***** Provided records *****

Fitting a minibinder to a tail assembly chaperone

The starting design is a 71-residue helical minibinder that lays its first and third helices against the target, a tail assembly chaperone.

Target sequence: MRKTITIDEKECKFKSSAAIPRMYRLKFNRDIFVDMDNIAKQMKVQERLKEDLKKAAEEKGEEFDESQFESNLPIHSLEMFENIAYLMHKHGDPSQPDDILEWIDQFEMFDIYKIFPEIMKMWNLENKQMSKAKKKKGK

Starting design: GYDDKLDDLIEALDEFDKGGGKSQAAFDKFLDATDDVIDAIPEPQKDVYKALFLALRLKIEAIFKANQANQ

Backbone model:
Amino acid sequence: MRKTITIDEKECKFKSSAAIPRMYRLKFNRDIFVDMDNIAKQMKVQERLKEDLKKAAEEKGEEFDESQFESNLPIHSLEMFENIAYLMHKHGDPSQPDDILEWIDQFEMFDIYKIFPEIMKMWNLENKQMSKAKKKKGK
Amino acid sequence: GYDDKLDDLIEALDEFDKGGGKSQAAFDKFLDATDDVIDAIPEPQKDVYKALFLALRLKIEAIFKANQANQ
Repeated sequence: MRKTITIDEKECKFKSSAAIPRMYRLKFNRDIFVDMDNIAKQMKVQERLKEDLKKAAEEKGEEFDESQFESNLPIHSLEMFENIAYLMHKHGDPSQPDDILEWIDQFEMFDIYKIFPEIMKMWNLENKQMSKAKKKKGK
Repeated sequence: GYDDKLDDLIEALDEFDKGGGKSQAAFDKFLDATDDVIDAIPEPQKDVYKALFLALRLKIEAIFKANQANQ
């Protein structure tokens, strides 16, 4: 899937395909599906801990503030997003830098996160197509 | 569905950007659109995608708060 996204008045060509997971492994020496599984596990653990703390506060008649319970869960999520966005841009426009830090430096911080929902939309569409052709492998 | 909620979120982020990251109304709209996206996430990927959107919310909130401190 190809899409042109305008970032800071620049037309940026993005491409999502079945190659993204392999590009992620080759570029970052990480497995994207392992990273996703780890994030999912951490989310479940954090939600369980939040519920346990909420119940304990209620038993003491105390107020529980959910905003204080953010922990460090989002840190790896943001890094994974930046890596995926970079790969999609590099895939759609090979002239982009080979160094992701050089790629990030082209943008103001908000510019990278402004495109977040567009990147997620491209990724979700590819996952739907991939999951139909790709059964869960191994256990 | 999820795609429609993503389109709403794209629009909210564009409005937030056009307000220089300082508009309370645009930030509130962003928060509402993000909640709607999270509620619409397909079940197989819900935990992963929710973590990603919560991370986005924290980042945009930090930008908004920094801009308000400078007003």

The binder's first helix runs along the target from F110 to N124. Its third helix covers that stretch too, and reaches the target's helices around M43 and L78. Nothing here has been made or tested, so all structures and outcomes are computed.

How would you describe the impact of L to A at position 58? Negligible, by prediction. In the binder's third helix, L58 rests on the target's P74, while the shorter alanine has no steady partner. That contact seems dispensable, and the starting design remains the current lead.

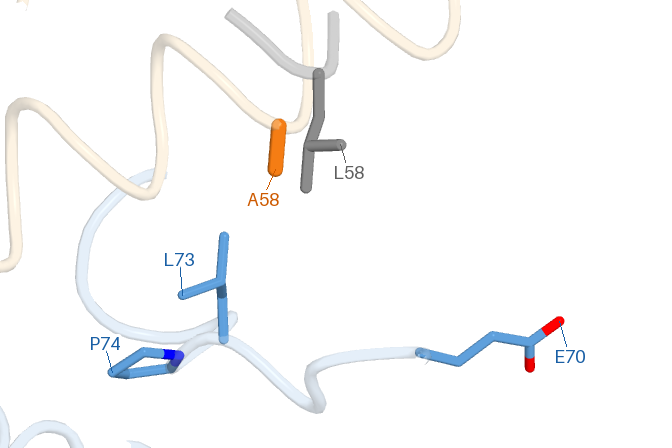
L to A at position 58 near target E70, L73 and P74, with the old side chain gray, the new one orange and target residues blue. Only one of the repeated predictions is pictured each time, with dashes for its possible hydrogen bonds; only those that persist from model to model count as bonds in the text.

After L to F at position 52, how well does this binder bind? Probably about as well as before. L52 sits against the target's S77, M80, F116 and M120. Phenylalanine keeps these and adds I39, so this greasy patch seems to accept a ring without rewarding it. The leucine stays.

*****

## [To do]
The answer is each line from the entries above in which the word "MRKTITIDEKECKFKSSAAIPRMYRLKFNRDIFVDMDNIAKQMKVQERLKEDLKKAAEEKGEEFDESQFESNLPIHSLEMFENIAYLMHKHGDPSQPDDILEWIDQFEMFDIYKIFPEIMKMWNLENKQMSKAKKKKGK" occurs.

## [Written answer]
Target sequence: MRKTITIDEKECKFKSSAAIPRMYRLKFNRDIFVDMDNIAKQMKVQERLKEDLKKAAEEKGEEFDESQFESNLPIHSLEMFENIAYLMHKHGDPSQPDDILEWIDQFEMFDIYKIFPEIMKMWNLENKQMSKAKKKKGK
Amino acid sequence: MRKTITIDEKECKFKSSAAIPRMYRLKFNRDIFVDMDNIAKQMKVQERLKEDLKKAAEEKGEEFDESQFESNLPIHSLEMFENIAYLMHKHGDPSQPDDILEWIDQFEMFDIYKIFPEIMKMWNLENKQMSKAKKKKGK
Repeated sequence: MRKTITIDEKECKFKSSAAIPRMYRLKFNRDIFVDMDNIAKQMKVQERLKEDLKKAAEEKGEEFDESQFESNLPIHSLEMFENIAYLMHKHGDPSQPDDILEWIDQFEMFDIYKIFPEIMKMWNLENKQMSKAKKKKGK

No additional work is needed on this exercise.